## AIM OF THE EXERCISE
Where the records below have a line with "FINO", that line is to be copied.

## DATA PROVIDED

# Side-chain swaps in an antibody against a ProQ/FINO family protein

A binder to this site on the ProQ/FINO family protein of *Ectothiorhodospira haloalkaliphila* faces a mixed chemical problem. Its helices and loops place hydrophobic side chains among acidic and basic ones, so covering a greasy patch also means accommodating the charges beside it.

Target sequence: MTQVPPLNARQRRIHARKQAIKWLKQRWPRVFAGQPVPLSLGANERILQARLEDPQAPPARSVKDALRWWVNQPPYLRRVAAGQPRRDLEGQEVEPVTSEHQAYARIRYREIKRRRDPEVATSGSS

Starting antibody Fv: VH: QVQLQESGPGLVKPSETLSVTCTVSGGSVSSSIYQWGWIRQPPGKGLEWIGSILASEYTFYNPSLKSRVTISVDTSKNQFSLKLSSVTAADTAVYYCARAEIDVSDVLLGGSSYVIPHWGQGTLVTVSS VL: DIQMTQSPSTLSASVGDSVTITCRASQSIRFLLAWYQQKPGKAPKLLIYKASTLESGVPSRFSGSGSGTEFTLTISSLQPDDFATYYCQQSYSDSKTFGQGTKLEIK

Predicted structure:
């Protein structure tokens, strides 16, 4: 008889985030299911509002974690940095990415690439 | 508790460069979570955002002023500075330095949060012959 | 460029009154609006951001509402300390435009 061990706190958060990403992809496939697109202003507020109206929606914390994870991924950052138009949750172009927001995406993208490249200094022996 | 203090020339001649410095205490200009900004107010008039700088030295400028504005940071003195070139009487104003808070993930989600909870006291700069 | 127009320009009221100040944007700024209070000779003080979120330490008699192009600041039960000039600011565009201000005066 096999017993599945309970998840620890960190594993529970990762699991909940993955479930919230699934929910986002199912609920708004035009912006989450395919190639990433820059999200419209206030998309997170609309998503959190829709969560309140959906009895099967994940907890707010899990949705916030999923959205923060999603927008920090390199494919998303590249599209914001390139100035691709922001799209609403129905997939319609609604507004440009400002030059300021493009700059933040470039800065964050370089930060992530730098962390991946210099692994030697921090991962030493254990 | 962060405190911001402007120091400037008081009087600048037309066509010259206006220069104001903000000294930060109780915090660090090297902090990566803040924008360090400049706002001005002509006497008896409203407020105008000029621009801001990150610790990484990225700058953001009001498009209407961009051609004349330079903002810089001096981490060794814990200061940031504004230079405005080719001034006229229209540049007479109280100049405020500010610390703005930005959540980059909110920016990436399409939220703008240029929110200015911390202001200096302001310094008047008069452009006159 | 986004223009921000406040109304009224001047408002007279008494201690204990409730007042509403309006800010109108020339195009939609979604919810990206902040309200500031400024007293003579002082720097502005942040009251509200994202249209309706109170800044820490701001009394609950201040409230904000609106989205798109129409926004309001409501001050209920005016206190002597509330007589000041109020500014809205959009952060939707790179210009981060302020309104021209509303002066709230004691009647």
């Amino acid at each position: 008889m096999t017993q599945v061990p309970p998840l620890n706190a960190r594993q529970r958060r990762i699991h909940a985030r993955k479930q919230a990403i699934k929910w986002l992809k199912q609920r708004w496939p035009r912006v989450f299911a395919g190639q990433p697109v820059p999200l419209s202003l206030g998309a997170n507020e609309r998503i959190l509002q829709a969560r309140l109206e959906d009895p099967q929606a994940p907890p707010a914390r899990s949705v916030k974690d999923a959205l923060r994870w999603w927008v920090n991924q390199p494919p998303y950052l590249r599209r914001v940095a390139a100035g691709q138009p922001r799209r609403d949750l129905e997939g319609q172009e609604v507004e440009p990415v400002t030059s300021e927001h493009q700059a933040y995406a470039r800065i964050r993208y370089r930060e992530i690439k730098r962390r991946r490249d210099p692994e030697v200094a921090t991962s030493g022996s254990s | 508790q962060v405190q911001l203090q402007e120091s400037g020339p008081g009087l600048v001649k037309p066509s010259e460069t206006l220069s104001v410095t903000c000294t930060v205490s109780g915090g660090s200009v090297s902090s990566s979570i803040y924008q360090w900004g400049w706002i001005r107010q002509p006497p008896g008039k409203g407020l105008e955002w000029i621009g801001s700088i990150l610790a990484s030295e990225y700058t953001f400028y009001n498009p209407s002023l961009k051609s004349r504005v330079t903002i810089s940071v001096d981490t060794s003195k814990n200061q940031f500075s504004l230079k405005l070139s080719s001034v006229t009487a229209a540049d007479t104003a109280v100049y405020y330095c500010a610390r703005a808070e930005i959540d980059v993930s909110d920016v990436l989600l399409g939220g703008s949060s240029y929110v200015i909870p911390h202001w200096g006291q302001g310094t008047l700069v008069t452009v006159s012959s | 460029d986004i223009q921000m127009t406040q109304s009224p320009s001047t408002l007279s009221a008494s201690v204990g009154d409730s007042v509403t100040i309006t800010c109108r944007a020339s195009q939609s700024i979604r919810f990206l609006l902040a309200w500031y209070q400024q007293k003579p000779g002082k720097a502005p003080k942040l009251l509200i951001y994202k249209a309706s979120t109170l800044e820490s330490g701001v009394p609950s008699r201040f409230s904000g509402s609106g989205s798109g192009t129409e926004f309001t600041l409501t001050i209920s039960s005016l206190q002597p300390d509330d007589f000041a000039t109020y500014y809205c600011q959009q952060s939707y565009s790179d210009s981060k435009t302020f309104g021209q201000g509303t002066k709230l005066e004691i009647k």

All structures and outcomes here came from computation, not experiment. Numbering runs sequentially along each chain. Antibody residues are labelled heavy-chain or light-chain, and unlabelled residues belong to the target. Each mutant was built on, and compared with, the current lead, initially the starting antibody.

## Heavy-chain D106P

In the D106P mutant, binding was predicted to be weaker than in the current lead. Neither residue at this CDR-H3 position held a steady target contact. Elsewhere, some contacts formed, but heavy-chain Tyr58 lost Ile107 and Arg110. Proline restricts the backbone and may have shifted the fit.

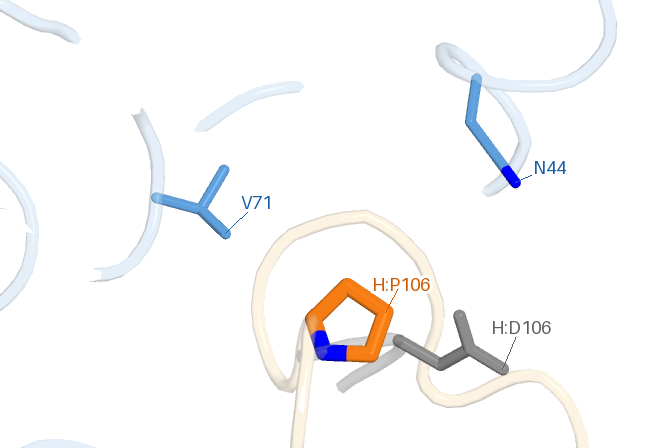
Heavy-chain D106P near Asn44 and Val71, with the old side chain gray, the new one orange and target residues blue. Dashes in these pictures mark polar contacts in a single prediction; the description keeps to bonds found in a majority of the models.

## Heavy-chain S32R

## WRITTEN ANSWER
# Side-chain swaps in an antibody against a ProQ/FINO family protein
A binder to this site on the ProQ/FINO family protein of *Ectothiorhodospira haloalkaliphila* faces a mixed chemical problem. Its helices and loops place hydrophobic side chains among acidic and basic ones, so covering a greasy patch also means accommodating the charges beside it.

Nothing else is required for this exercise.